Without big name home stars such as Adam Scott in the Australian PGA and Louis Oosthuizen in the Alfred Dunhill, these events would be in danger of slipping out of existence entirely. Quite why the European Tour co-sanctions these events is unclear to me, but perhaps it’s a way of enticing the top up-and-coming players on these tours into the European Tour.

However, the European Tour itself has become little more than a stepping stone for those who have the quality to play and compete on the PGA Tour. Of the 11 non-Europeans to qualify for the DP World Tour Final last year, only Oosthuizen and Patrick Reed held cards to play on the PGA Tour.

For most graduates from the southern hemisphere, as soon as they earn their PGA credentials, they are gone. And who can blame them. Much like the bright lights of Hollywood, the glitz and glamour of the PGA Tour proves too much to resist for players with big talent and bigger dreams. And it’s a problem that extends to home-grown talent as well.

When the Rolex series was conceptualised, it’s hard to imagine that Keith Pelley and the luxury Swiss watch manufacturers didn’t expect to have names like McIlroy, Rose, Stenson, Garcia, Poulter and Kaymer featuring frequently throughout the series. Instead, for Europe’s big guns, it’s been a case of playing the majors and WGCs – which are co-sanctioned with the PGA Tour – and the bare minimum of additional events to meet the European Tour’s membership requirements.

The cold realisation facing Keith Pelley and Rolex is that the European Tour have now thrown 21 lavish parties, and in many cases, the intended guests of honour haven’t answered the invitation. Money, they have discovered, is not enough.

With $7 million dollars on offer, 15 of the top 70 decided not to bother going to Turkey for the first of three season ending events. A similar number declined to make the trip to Sun City the following week with $7.5 million on the table, of which the winner’s cut was $2.5 million.

Realistically, the European Tour is being kept alive by the Ryder Cup. Tour membership is a requisite for selection for the European team, and without this diktat in place, few,if any of the top players would meet the criteria. If the Rolex Series is the carrot, then the Ryder Cup is the stick.

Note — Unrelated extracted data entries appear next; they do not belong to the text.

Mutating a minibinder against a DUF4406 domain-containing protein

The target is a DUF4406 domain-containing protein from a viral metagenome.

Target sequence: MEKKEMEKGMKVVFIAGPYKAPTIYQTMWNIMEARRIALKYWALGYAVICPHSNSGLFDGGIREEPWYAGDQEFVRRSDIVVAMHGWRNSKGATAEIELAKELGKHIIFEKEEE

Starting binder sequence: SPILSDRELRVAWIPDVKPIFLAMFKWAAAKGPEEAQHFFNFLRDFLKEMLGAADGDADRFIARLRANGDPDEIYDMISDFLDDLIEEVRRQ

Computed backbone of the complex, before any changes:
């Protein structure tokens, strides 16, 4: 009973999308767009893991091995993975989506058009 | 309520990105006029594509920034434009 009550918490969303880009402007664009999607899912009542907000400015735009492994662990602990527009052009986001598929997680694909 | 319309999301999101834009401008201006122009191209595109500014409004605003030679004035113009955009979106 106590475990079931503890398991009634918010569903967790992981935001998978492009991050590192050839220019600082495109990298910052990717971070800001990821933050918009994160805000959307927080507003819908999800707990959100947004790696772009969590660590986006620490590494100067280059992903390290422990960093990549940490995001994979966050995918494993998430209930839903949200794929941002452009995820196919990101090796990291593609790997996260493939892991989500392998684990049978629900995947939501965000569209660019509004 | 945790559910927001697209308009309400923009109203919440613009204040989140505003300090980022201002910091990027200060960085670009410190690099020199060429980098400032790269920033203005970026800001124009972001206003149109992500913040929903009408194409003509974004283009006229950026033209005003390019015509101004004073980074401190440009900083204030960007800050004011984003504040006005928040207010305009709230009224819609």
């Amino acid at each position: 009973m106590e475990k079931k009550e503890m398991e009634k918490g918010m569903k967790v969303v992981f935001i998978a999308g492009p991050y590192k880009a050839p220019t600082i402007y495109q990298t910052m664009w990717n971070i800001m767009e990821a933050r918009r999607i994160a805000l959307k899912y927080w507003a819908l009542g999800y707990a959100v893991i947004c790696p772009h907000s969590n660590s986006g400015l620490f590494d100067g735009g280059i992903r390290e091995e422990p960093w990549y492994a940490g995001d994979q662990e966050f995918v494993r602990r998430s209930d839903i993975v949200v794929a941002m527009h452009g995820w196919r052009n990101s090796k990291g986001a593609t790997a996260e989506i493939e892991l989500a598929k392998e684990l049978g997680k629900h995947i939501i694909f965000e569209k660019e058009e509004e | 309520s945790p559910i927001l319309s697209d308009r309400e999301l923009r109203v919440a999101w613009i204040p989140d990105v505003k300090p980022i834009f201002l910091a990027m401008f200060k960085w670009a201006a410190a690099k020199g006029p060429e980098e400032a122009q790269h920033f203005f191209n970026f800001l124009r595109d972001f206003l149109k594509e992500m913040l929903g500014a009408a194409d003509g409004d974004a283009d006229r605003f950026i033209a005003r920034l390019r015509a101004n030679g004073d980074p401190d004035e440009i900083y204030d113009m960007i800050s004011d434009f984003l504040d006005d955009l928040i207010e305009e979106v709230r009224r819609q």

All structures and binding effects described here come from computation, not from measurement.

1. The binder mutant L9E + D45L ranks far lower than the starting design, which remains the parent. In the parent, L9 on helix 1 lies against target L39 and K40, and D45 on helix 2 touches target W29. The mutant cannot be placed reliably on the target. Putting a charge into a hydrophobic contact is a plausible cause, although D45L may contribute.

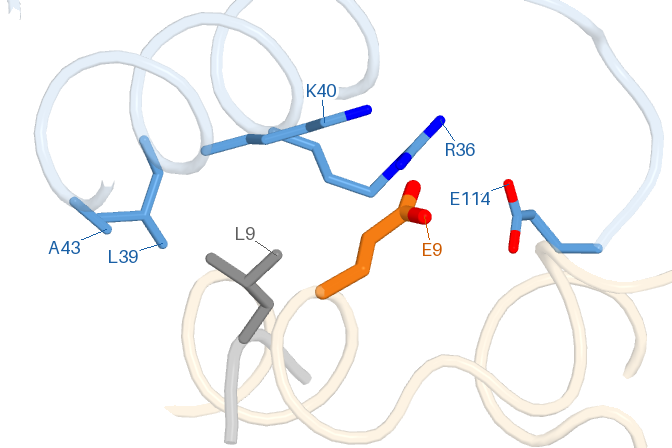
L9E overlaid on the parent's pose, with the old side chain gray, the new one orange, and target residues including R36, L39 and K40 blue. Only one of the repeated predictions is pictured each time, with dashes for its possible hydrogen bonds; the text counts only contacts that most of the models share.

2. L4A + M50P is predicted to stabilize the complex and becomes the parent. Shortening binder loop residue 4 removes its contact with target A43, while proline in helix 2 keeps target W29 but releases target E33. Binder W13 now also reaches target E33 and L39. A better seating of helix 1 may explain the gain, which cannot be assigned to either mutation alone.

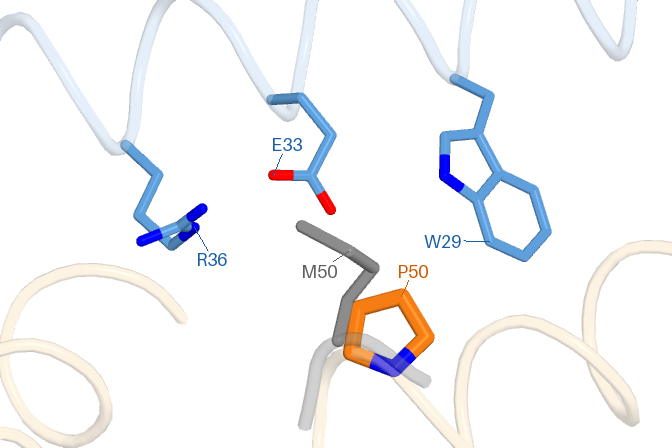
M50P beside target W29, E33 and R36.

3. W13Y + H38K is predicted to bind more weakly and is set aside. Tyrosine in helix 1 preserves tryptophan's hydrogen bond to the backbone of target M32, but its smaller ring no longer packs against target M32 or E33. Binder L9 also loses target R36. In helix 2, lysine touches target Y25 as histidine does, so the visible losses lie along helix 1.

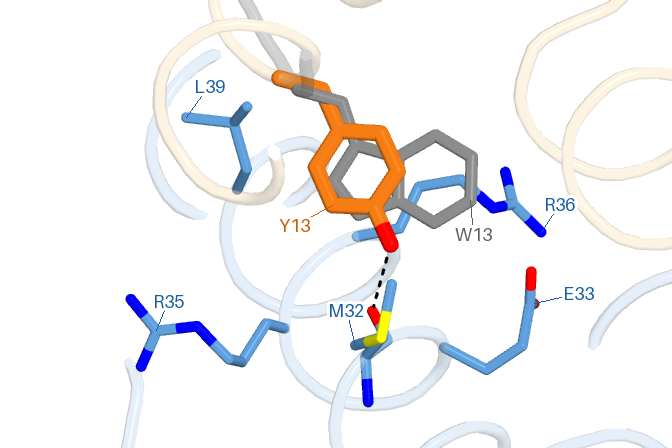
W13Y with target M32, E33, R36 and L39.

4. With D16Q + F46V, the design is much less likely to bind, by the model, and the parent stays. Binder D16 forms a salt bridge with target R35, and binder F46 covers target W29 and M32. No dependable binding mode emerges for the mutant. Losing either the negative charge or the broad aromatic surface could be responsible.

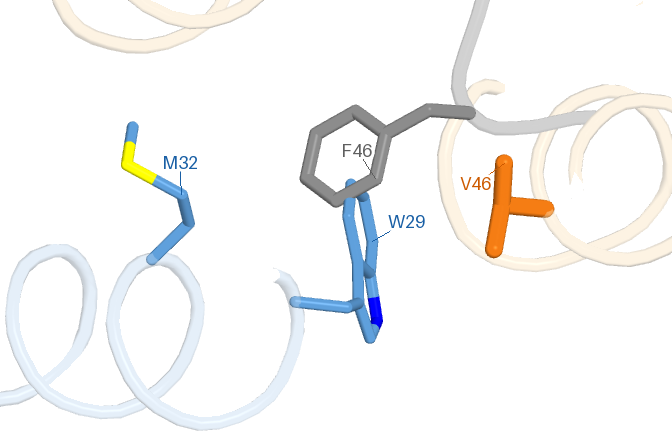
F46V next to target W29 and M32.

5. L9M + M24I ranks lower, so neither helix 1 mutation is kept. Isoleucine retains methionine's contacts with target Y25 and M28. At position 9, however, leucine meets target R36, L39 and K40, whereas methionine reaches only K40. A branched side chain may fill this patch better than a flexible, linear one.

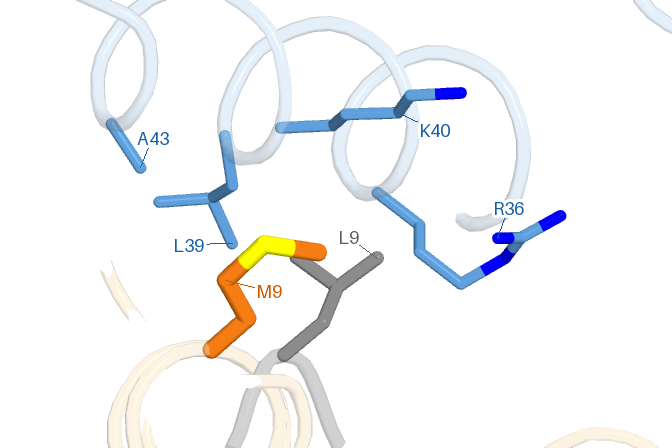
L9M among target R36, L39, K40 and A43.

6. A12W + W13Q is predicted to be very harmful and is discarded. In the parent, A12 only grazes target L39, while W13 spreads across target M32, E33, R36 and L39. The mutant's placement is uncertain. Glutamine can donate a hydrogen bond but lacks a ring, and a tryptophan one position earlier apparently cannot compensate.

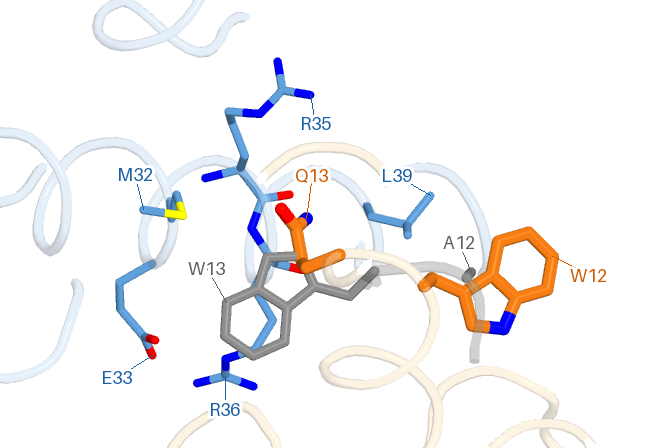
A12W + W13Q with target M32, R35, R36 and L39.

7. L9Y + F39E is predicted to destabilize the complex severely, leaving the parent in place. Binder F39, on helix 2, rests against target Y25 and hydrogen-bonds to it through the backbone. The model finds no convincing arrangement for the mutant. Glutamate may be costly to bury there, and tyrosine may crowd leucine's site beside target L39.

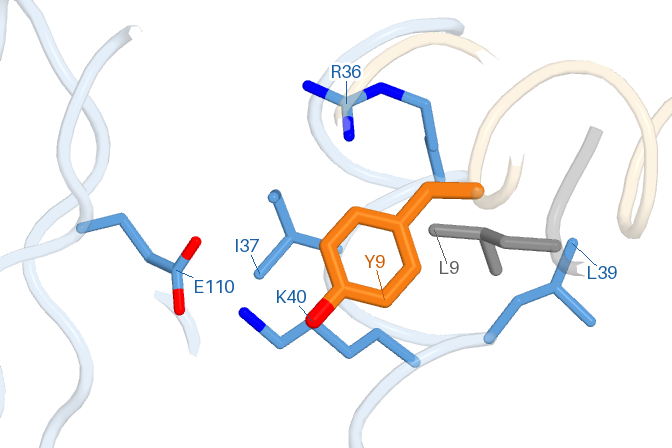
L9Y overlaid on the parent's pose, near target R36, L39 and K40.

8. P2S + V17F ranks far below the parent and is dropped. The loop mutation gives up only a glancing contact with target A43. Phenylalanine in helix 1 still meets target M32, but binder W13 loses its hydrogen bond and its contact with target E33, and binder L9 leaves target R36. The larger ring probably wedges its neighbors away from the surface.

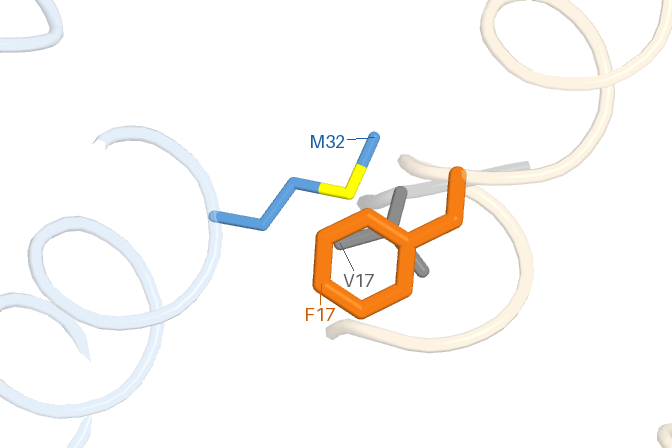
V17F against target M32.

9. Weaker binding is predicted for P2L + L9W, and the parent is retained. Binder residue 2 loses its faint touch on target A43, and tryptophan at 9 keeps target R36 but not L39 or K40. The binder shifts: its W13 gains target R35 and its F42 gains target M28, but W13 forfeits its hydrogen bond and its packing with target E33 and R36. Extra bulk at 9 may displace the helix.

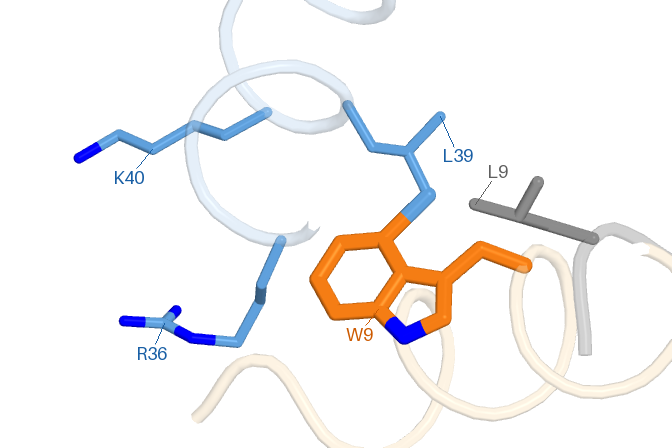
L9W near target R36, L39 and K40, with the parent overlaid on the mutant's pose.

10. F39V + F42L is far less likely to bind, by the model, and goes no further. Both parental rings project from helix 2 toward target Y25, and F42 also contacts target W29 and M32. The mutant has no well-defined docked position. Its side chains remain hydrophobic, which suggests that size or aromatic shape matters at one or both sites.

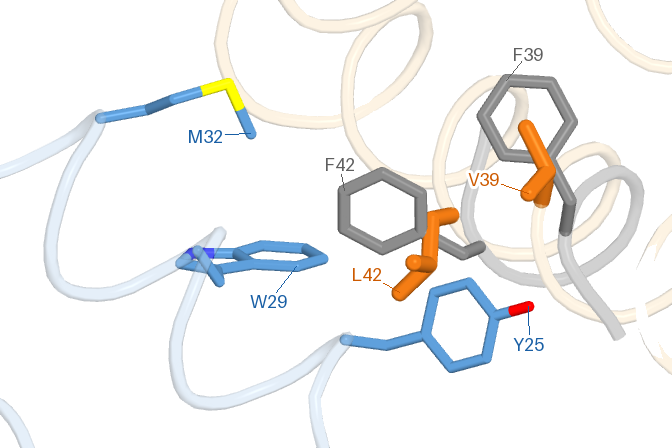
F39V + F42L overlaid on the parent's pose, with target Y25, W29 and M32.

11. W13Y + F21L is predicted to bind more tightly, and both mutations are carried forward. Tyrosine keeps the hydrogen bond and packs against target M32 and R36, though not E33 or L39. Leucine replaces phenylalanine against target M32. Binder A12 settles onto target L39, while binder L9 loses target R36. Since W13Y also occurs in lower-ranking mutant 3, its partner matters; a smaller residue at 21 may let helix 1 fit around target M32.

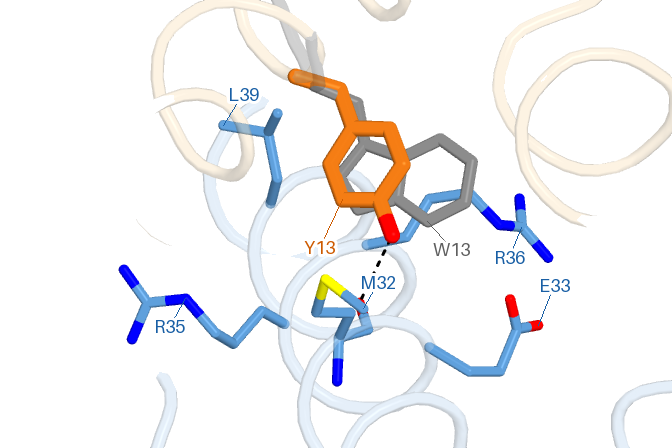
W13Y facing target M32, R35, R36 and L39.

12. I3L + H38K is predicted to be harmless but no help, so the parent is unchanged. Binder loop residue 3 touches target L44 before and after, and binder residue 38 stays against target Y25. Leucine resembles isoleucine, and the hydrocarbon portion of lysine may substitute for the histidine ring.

When Rory McIlroy voiced his initial intent to forfeit his European Tour card last year, the Ryder Cup was brandished like a club. Not a playing concern, of course, as McIlroy intended to take up membership again for the 2020 season, but he would be out of consideration for captaincy in the future.

The Ryder Cup may well be Keith Pelley’s only trump card, and he’s not afraid to use it. European qualification is, of course, based on two categories. The European Points list is for points earned in European Tour sanctioned events only, and the World Points lists is for points earned in any official OWGR ranking event. For this staging of the competition, however, any OWGR points earned on events held opposite to a Rolex Series event will not count towards Ryder Cup qualification.

This is unlikely to tempt the likes of McIlroy or Rahm into events they wouldn’t otherwise have played, but for those on the periphery of qualification, it would be foolish for them to play anywhere else if they are serious about teeing it up at Whistling Straits.

But what about next year? And two years after that? What happens if the entire cohort of top European players decide to give up membership for a year? Who would blink first? Would an entire fleet of potential captains be removed?

It is an environment where the players are increasingly steering the ship. How long can the Ryder Cup keep her anchored in calm waters?